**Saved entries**
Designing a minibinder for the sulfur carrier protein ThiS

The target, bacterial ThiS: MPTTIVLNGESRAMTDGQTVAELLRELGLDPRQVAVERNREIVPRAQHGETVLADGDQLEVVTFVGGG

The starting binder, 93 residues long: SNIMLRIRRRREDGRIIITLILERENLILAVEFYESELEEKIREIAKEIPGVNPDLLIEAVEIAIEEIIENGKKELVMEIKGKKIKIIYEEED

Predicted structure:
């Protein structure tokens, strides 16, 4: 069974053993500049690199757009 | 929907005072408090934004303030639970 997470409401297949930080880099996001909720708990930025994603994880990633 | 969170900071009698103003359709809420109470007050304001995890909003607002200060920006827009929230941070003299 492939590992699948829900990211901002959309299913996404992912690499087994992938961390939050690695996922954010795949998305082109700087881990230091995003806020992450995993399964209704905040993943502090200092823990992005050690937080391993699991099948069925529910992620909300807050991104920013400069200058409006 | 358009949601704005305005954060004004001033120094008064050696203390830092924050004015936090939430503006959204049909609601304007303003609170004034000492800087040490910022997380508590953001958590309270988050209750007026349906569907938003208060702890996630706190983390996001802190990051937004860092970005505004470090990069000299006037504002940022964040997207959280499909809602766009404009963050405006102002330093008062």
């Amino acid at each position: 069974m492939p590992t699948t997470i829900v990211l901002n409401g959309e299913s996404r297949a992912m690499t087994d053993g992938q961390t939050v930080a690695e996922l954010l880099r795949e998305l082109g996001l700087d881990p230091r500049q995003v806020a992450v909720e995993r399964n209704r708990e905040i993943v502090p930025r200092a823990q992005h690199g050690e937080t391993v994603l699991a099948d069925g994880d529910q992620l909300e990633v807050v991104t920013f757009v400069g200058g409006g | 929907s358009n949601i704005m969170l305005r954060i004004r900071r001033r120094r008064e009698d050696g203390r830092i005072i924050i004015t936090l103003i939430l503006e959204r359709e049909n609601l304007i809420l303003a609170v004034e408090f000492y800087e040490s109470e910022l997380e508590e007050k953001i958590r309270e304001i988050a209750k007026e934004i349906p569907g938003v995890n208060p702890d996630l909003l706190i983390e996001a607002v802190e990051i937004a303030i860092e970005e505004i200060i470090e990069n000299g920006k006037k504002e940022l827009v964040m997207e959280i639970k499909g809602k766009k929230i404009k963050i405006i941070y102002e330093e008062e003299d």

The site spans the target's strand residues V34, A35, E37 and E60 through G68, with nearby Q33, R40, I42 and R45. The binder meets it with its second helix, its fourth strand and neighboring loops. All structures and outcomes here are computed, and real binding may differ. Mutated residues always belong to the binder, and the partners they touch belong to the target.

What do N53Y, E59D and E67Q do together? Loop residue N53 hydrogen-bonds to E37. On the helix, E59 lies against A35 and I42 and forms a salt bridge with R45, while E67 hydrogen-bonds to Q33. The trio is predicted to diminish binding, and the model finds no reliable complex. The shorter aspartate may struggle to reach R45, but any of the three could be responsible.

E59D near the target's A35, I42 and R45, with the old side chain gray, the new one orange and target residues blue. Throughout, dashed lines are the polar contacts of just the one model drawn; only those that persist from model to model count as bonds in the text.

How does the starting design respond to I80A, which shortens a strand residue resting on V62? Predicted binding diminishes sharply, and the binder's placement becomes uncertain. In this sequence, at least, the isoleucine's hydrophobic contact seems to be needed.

--

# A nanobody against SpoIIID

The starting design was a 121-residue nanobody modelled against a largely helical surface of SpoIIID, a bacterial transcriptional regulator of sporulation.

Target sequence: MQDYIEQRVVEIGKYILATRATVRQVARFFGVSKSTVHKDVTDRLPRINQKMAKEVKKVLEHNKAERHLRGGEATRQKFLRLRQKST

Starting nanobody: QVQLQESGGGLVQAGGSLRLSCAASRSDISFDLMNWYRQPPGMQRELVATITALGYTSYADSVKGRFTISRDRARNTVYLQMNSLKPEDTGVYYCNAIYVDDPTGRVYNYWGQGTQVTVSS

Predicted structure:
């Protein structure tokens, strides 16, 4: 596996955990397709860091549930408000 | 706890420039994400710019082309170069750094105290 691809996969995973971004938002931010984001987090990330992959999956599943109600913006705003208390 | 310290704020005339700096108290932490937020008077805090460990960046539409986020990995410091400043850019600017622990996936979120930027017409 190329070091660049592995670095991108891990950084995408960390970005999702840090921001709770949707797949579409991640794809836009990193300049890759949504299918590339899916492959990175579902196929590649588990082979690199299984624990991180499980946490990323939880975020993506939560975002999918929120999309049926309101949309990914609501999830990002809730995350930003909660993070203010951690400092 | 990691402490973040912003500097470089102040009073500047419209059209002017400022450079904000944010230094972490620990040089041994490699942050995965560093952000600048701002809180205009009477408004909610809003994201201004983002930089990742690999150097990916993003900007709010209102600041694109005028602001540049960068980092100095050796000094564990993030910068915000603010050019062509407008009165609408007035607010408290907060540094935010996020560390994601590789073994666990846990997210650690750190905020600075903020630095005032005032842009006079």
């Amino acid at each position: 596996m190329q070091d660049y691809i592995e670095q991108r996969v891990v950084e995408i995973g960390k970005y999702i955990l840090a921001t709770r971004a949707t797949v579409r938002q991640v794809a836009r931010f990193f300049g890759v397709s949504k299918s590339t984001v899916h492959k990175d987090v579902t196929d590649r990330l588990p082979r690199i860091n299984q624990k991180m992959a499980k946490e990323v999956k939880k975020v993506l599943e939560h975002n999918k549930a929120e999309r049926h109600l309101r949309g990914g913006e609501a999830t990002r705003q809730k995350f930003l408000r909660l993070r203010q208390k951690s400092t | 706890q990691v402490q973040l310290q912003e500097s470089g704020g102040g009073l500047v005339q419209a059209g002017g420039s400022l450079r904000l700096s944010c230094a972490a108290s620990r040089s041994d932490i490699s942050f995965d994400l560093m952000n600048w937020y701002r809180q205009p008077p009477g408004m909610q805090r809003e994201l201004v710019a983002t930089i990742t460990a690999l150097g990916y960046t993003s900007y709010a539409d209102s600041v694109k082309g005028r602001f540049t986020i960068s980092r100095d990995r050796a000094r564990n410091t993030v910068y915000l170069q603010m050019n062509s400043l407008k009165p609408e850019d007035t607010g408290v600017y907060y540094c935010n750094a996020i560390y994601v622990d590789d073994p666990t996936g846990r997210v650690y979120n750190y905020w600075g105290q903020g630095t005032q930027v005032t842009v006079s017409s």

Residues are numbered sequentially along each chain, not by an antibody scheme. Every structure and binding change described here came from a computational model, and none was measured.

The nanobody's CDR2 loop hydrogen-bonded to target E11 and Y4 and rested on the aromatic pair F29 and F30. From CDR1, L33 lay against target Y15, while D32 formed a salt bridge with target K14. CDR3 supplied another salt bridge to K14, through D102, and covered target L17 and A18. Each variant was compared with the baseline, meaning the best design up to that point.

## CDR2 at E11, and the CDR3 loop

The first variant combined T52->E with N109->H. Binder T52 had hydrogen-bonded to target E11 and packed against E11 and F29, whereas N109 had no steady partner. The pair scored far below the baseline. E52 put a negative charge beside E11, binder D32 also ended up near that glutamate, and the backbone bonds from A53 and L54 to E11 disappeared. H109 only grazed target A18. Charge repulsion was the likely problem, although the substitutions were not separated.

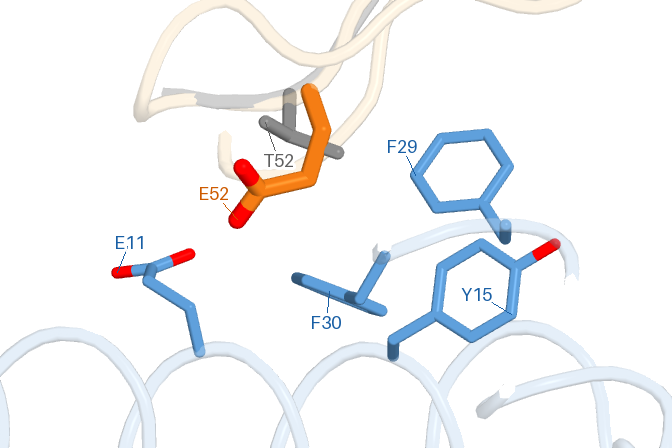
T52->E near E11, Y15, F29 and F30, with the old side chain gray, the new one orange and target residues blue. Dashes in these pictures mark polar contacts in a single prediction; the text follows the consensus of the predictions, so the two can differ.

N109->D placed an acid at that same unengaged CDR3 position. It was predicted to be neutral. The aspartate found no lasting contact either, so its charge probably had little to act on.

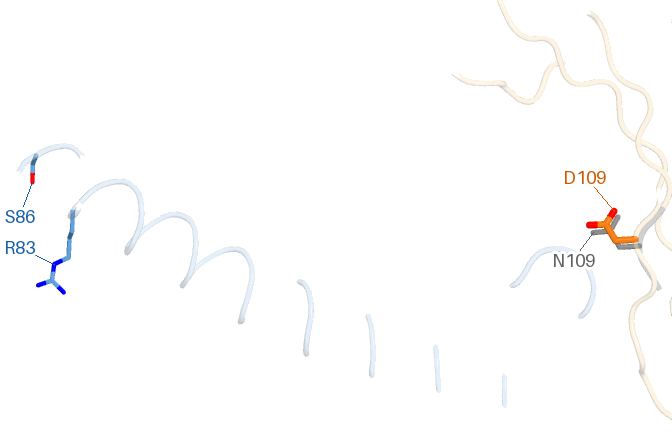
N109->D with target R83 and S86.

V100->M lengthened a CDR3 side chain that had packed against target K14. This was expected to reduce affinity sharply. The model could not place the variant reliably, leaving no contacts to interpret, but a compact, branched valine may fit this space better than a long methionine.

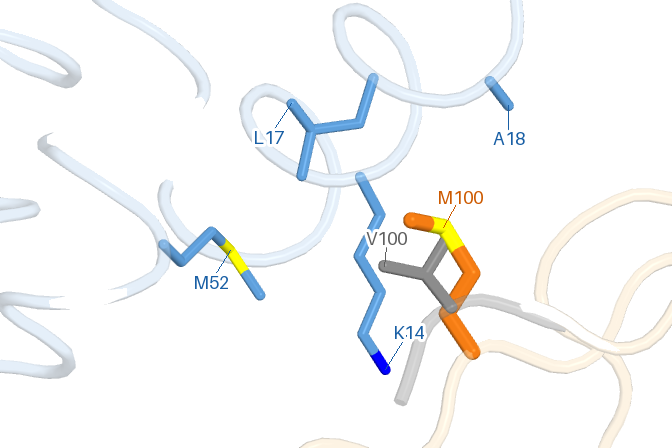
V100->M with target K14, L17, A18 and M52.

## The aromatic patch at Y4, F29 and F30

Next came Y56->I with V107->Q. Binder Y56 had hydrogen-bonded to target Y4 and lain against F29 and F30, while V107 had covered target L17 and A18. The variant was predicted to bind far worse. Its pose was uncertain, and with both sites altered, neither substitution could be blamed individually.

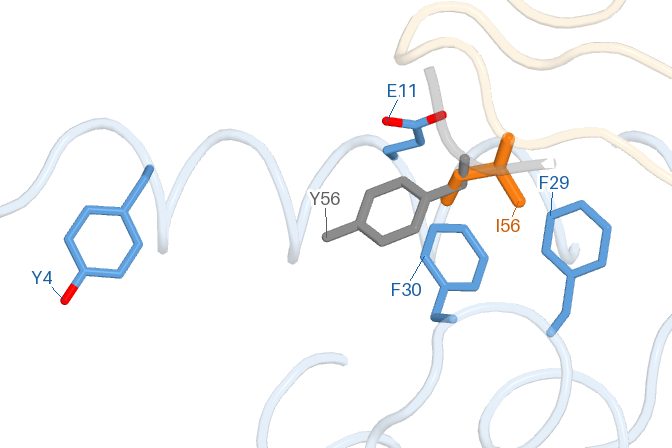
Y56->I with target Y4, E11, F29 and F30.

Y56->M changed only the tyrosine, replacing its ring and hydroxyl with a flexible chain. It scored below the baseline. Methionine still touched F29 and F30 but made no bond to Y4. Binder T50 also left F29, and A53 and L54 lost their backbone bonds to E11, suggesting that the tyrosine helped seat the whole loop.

**ABOUT THIS TASK**
Return each line above where the word "sharply" shows up.

**YOUR SOLUTION**
How does the starting design respond to I80A, which shortens a strand residue resting on V62? Predicted binding diminishes sharply, and the binder's placement becomes uncertain. In this sequence, at least, the isoleucine's hydrophobic contact seems to be needed.
V100->M lengthened a CDR3 side chain that had packed against target K14. This was expected to reduce affinity sharply. The model could not place the variant reliably, leaving no contacts to interpret, but a compact, branched valine may fit this space better than a long methionine.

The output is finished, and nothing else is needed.